AMDの最新AIコンピューティングパワーの発表と市場の反応
2023年10月11日、AMDは人工知能に特化した新製品の発表イベントを開催し、MI325Xコンピューティングチップが中心に紹介されました。このチップはCDNA 3アーキテクチャに基づいており、MI300Xと同様の中期アップグレードです。MI325Xは256GBのHBM3eメモリを搭載し、最大6TB/秒のメモリ帯域幅を実現しています。AMDは今四半期中に生産を開始し、来年初頭には提携サーバーベンダーを通じて供給を予定しています。
AMDの目標は、AIアプリケーションにおけるコンテンツ生成や推論タスクでの優位を確立することであり、大規模データモデルのトレーニングに限られていません。高帯域幅メモリの設計により、特定のシナリオでNvidiaのチップを上回る性能を発揮できる見込みです。Nvidiaの最新B200チップは192GBのHBM3eメモリと8TB/秒の帯域幅を備えていますが、AMDのスー社長は、MI325がLlama 3.1のベンチマークテストでNvidiaのH200を40%上回ったことを強調しました。
公式資料によると、MI325はピーク理論FP16およびFP8コンピューティング性能において優れた仕様を持っています。AMDは来年、CDNA 4アーキテクチャに基づくMI350SiriーズGPUを発表する予定で、288GBのHBM3eメモリ、3nmプロセスを利用し、FP16およびFP8性能を80%向上させ、CDNA 3に対して推論性能は35倍増加するとしています。MI355X GPUプラットフォームは来年後半にデビューし、NvidiaのBlackWellアーキテクチャと直接競合します。
スー社長は、データセンター向けのAIアクセラレーター市場が2028年までに5000億ドルに達する見込みで、2023年の450億ドルから大幅に成長することを指摘しました。しかし、アナリストの推定によれば、NvidiaはAIチップ市場の90%以上を占有しており、これが同社の75%の粗利益率に寄与しています。そのため、イベント後にAMDの株価は顕著に下落し、Nvidiaの株価は約180%上昇しました。

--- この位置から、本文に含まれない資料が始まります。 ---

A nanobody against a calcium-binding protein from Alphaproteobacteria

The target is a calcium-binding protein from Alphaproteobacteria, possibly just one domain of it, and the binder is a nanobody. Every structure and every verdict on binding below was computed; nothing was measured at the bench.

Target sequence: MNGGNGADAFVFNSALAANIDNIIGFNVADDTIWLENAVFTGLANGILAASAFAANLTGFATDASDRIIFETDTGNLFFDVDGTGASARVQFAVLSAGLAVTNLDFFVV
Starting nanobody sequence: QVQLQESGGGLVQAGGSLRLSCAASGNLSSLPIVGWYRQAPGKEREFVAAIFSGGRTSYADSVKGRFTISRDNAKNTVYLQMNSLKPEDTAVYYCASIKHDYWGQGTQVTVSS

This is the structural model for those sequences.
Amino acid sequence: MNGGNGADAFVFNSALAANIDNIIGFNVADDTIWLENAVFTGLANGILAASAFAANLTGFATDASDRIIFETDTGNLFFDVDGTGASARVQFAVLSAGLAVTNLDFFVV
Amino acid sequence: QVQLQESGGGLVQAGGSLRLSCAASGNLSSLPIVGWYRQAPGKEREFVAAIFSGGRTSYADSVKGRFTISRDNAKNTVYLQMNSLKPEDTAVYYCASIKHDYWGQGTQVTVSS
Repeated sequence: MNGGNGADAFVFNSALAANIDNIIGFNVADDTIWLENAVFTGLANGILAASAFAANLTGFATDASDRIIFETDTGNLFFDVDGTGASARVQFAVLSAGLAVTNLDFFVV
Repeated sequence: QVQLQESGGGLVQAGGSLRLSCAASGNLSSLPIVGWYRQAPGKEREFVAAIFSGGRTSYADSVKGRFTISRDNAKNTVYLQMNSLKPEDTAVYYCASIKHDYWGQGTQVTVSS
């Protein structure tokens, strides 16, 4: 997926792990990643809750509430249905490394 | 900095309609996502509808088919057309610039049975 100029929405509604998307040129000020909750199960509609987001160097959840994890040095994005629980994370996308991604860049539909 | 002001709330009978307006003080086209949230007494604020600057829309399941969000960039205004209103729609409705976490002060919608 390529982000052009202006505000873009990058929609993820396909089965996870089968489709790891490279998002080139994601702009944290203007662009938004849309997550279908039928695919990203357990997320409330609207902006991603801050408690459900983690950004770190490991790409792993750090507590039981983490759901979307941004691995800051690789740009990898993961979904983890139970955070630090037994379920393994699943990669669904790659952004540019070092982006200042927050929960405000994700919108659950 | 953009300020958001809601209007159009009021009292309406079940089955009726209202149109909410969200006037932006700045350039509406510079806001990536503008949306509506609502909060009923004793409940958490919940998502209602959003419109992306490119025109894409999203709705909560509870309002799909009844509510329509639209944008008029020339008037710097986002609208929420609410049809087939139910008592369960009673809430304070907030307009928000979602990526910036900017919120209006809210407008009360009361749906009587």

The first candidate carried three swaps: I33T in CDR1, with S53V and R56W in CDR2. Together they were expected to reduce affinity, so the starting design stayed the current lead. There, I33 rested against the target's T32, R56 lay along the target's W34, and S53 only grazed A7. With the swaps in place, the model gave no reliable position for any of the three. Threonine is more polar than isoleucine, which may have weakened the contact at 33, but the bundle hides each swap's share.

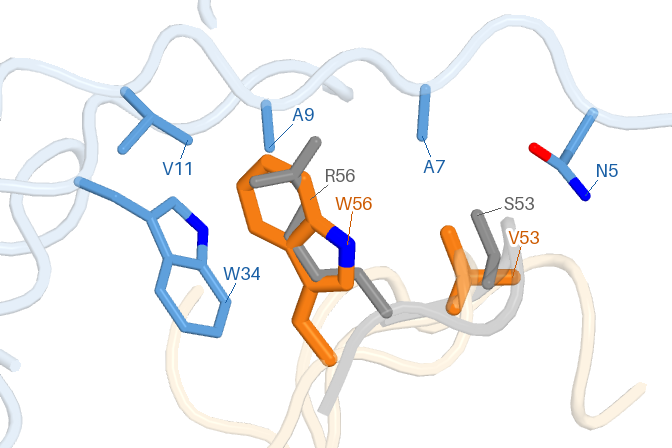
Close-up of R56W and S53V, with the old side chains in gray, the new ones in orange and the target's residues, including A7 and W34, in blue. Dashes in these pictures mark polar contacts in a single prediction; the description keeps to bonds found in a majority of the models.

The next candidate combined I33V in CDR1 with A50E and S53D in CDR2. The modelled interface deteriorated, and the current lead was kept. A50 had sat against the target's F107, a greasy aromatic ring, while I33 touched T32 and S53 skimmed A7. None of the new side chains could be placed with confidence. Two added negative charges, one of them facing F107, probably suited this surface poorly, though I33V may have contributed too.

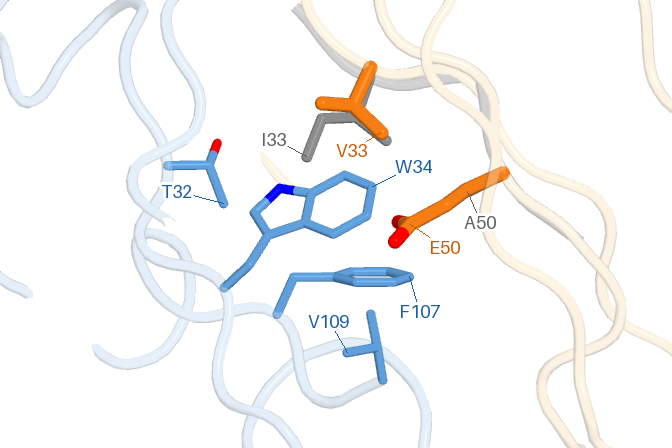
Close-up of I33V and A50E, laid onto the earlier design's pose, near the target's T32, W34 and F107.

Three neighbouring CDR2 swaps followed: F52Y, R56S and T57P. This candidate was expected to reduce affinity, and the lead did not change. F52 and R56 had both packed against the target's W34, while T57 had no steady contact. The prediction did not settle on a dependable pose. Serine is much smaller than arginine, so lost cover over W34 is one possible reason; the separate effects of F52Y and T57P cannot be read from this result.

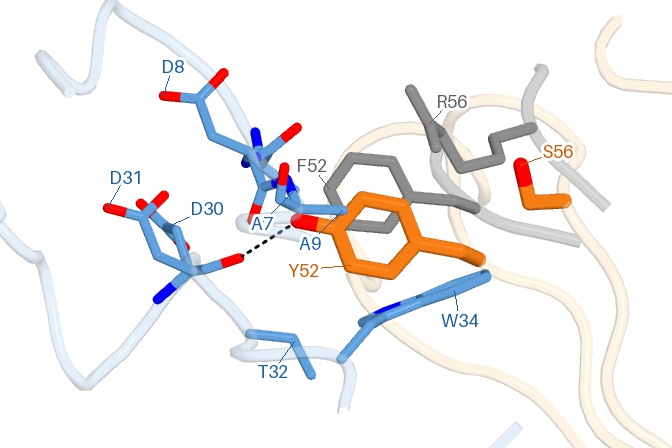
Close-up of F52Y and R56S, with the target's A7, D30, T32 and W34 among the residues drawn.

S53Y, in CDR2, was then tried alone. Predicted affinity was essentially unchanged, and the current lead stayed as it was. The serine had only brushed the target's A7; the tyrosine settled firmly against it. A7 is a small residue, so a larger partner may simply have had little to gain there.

現在、AMDのデータセンター部門の主要な収益源はCPU販売であり、最近の財務報告では、データセンターの売上が前年同期比で倍増し28億ドルに達したと報告され、AIチップの売上は10億ドルにとどまっています。AMDはデータセンターCPU市場で約34%のシェアを占めています。また、同社は第5世代EPYC「Turing」サーバーCPUを発表し、8コアから192コアまでの品揃えがあり、EPYC 9965がIntelのXeon 8592+を複数のパフォーマンス指標で上回ると主張しています。
技術力を強化するために、AMDはMetaのインフラおよびエンジニアリング担当副社長ケビン・サルバドール氏を招待し、150万台以上のEPYC CPUがすでに展開されていることを明らかにしました。この協力関係は、データセンター分野におけるAMDの拡大と成長ポテンシャルを強調しています。